**TASK REQUIREMENTS**
Line by line, repeat the data below exactly, beginning at the first line and ending at the line with "The p.Val32Ser replacement". Omit pictures.

[Collection entries]
★ ★ ★ ★

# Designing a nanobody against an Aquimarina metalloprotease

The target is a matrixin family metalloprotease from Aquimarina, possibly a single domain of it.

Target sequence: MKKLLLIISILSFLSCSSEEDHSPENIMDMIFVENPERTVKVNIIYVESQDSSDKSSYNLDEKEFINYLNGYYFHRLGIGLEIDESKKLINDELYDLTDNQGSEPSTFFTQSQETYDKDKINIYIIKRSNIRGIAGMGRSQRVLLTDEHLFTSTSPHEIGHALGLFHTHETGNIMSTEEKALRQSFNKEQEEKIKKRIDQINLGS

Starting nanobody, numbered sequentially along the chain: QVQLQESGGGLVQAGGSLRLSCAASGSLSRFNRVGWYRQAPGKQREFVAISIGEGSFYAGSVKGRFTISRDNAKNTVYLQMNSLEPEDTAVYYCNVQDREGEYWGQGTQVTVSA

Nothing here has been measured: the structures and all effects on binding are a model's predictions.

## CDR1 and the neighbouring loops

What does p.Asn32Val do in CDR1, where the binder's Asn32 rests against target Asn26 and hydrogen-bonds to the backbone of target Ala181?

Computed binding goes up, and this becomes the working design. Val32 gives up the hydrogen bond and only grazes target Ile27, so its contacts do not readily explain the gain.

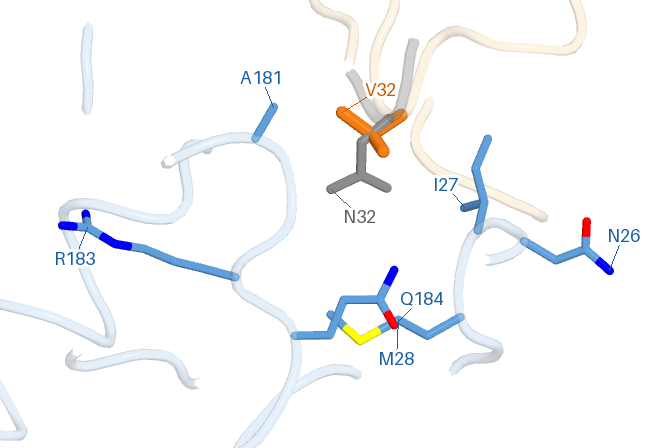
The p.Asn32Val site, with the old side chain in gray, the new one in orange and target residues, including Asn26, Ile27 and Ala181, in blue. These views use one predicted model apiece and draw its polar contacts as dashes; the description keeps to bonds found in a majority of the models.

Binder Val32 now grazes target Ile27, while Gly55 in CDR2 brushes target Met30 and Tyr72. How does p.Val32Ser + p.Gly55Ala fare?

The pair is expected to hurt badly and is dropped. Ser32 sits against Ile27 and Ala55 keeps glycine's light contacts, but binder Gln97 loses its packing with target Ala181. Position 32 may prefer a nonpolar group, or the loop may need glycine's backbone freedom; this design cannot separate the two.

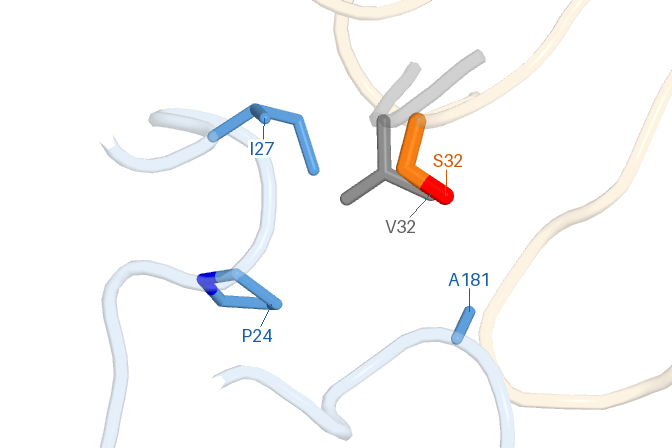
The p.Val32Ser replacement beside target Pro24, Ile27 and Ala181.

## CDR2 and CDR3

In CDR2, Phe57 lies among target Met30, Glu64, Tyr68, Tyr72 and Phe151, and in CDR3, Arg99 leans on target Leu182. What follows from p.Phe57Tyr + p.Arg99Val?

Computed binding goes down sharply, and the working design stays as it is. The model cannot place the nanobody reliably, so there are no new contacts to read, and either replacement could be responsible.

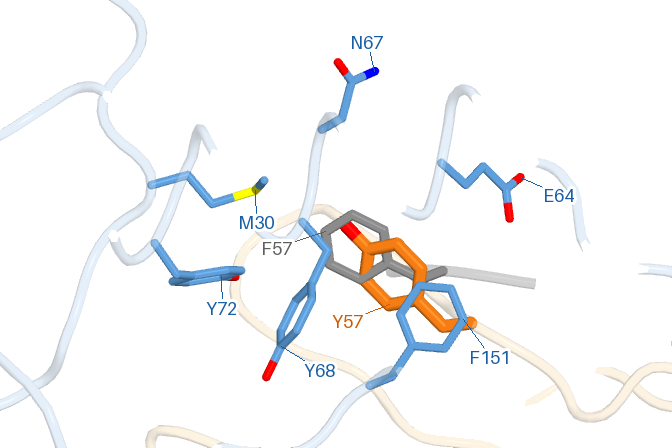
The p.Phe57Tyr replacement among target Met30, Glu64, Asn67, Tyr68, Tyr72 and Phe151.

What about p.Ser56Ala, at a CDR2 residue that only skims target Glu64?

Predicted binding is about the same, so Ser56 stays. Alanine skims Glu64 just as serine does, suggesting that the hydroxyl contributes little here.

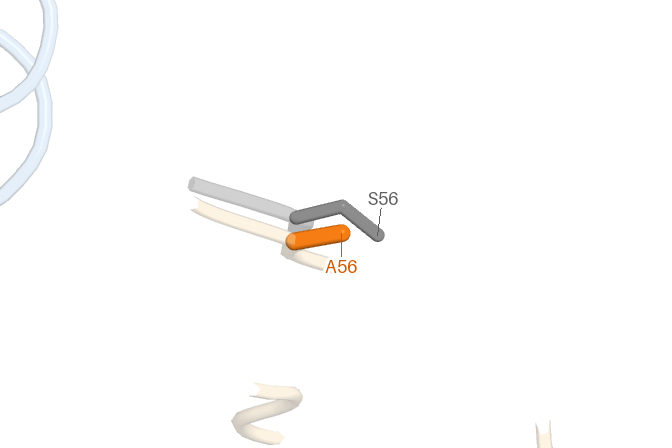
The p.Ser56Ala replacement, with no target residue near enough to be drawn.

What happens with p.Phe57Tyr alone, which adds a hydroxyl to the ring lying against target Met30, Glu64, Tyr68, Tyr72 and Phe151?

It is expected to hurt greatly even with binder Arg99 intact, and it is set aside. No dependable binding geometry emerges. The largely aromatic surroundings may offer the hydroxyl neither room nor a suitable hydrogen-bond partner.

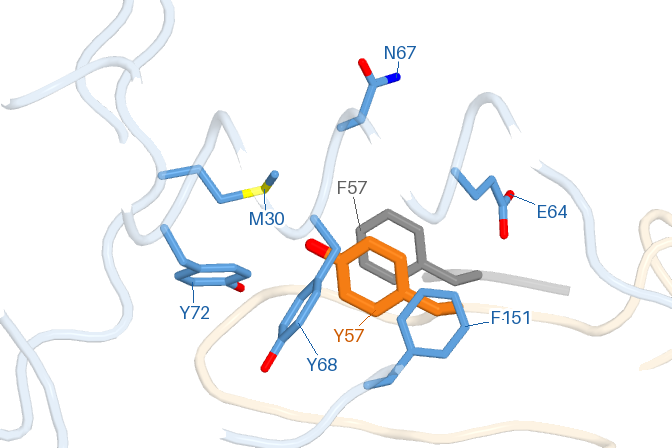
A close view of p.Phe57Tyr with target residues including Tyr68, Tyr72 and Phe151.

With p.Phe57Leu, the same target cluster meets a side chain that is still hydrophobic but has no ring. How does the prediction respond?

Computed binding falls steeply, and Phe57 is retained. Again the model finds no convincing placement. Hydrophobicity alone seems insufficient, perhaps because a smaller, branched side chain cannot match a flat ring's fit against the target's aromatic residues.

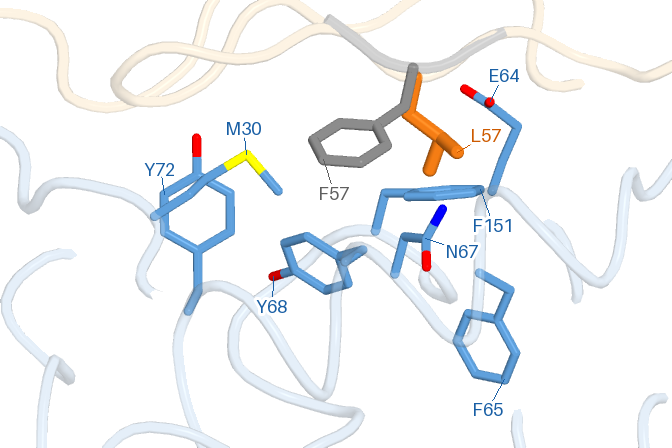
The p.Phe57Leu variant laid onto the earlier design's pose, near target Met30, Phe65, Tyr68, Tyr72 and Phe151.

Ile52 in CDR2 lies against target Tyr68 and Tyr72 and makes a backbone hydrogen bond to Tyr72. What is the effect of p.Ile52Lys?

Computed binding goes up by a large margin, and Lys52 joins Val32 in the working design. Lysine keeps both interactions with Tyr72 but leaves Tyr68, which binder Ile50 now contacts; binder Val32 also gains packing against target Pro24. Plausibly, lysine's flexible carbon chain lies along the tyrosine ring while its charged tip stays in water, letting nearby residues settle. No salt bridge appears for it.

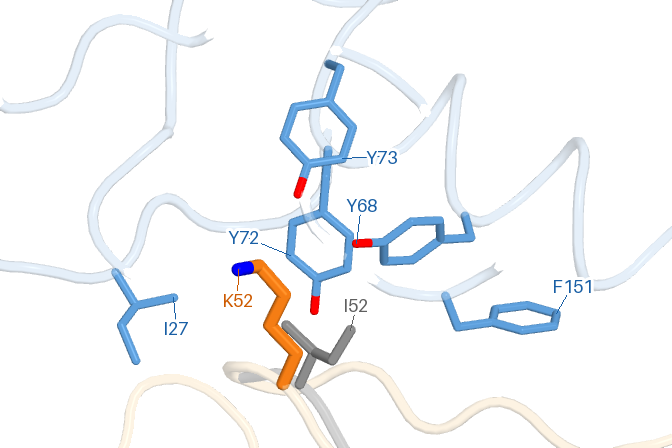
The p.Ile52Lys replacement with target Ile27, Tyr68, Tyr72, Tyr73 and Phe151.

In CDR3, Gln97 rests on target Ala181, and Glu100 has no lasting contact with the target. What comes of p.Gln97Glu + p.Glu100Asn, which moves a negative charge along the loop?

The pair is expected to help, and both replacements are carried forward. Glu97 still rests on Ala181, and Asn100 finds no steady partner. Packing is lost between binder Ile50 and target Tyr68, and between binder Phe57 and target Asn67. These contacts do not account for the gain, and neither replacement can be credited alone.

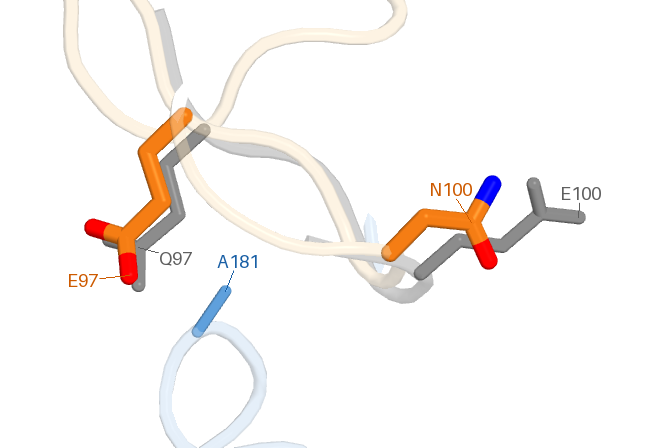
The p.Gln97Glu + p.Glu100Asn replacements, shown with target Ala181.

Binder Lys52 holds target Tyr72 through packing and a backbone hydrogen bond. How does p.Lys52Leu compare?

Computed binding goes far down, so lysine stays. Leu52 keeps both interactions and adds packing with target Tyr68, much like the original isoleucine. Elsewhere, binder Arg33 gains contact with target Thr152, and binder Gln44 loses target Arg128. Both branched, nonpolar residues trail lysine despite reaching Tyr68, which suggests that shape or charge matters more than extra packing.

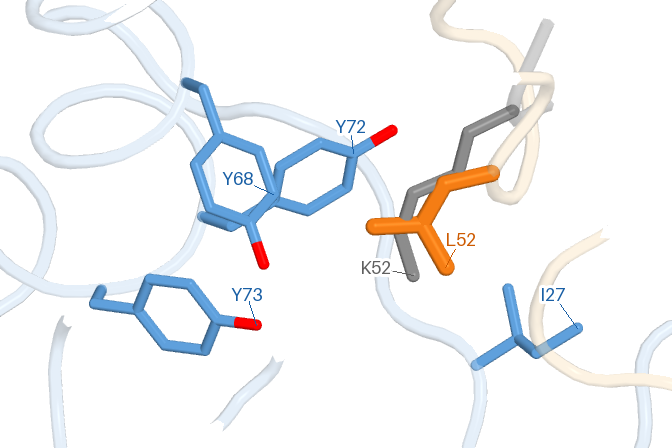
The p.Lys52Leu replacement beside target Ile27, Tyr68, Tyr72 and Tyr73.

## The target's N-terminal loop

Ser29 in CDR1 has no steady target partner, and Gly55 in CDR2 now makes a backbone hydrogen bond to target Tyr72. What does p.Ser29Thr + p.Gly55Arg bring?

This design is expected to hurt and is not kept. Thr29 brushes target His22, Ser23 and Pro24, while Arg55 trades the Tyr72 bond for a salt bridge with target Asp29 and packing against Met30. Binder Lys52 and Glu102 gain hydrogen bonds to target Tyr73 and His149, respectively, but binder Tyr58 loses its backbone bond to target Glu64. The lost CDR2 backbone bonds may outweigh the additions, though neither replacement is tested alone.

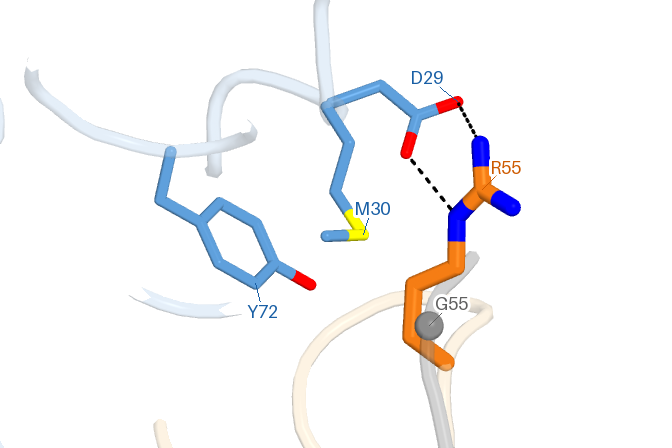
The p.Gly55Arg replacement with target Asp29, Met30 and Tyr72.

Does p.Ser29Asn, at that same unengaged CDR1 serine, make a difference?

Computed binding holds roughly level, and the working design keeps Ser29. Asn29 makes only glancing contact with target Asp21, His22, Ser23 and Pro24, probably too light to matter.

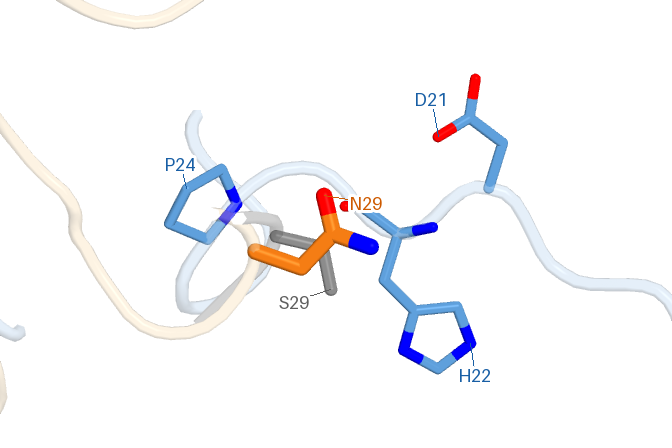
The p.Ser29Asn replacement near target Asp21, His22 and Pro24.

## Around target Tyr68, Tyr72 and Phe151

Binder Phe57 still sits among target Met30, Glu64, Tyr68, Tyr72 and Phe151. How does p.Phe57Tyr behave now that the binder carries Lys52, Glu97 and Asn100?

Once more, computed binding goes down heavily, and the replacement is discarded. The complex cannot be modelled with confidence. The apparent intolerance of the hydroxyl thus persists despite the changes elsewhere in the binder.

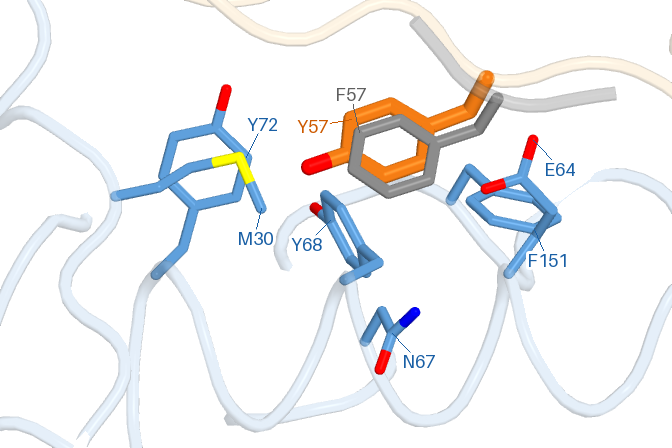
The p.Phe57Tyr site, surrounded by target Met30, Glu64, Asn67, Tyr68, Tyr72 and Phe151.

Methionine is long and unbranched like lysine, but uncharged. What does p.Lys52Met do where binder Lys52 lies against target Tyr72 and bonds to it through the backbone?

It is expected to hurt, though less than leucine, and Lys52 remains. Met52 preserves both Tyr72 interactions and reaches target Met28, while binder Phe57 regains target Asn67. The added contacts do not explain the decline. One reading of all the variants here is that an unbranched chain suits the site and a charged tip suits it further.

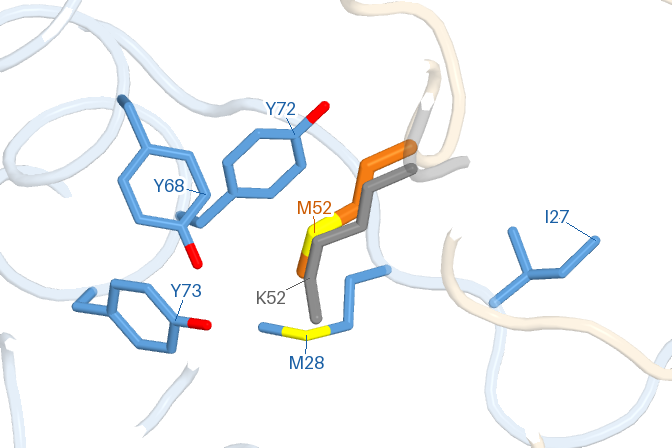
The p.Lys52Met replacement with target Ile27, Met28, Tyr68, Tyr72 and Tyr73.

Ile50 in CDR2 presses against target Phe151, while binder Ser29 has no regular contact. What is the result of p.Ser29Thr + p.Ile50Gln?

★ ★ ★ ★

**SOLUTION TO THIS TASK**
# Designing a nanobody against an Aquimarina metalloprotease

The target is a matrixin family metalloprotease from Aquimarina, possibly a single domain of it.

Target sequence: MKKLLLIISILSFLSCSSEEDHSPENIMDMIFVENPERTVKVNIIYVESQDSSDKSSYNLDEKEFINYLNGYYFHRLGIGLEIDESKKLINDELYDLTDNQGSEPSTFFTQSQETYDKDKINIYIIKRSNIRGIAGMGRSQRVLLTDEHLFTSTSPHEIGHALGLFHTHETGNIMSTEEKALRQSFNKEQEEKIKKRIDQINLGS

Starting nanobody, numbered sequentially along the chain: QVQLQESGGGLVQAGGSLRLSCAASGSLSRFNRVGWYRQAPGKQREFVAISIGEGSFYAGSVKGRFTISRDNAKNTVYLQMNSLEPEDTAVYYCNVQDREGEYWGQGTQVTVSA

Nothing here has been measured: the structures and all effects on binding are a model's predictions.

## CDR1 and the neighbouring loops

What does p.Asn32Val do in CDR1, where the binder's Asn32 rests against target Asn26 and hydrogen-bonds to the backbone of target Ala181?

Computed binding goes up, and this becomes the working design. Val32 gives up the hydrogen bond and only grazes target Ile27, so its contacts do not readily explain the gain.

The p.Asn32Val site, with the old side chain in gray, the new one in orange and target residues, including Asn26, Ile27 and Ala181, in blue. These views use one predicted model apiece and draw its polar contacts as dashes; the description keeps to bonds found in a majority of the models.

Binder Val32 now grazes target Ile27, while Gly55 in CDR2 brushes target Met30 and Tyr72. How does p.Val32Ser + p.Gly55Ala fare?

The pair is expected to hurt badly and is dropped. Ser32 sits against Ile27 and Ala55 keeps glycine's light contacts, but binder Gln97 loses its packing with target Ala181. Position 32 may prefer a nonpolar group, or the loop may need glycine's backbone freedom; this design cannot separate the two.

The p.Val32Ser replacement beside target Pro24, Ile27 and Ala181.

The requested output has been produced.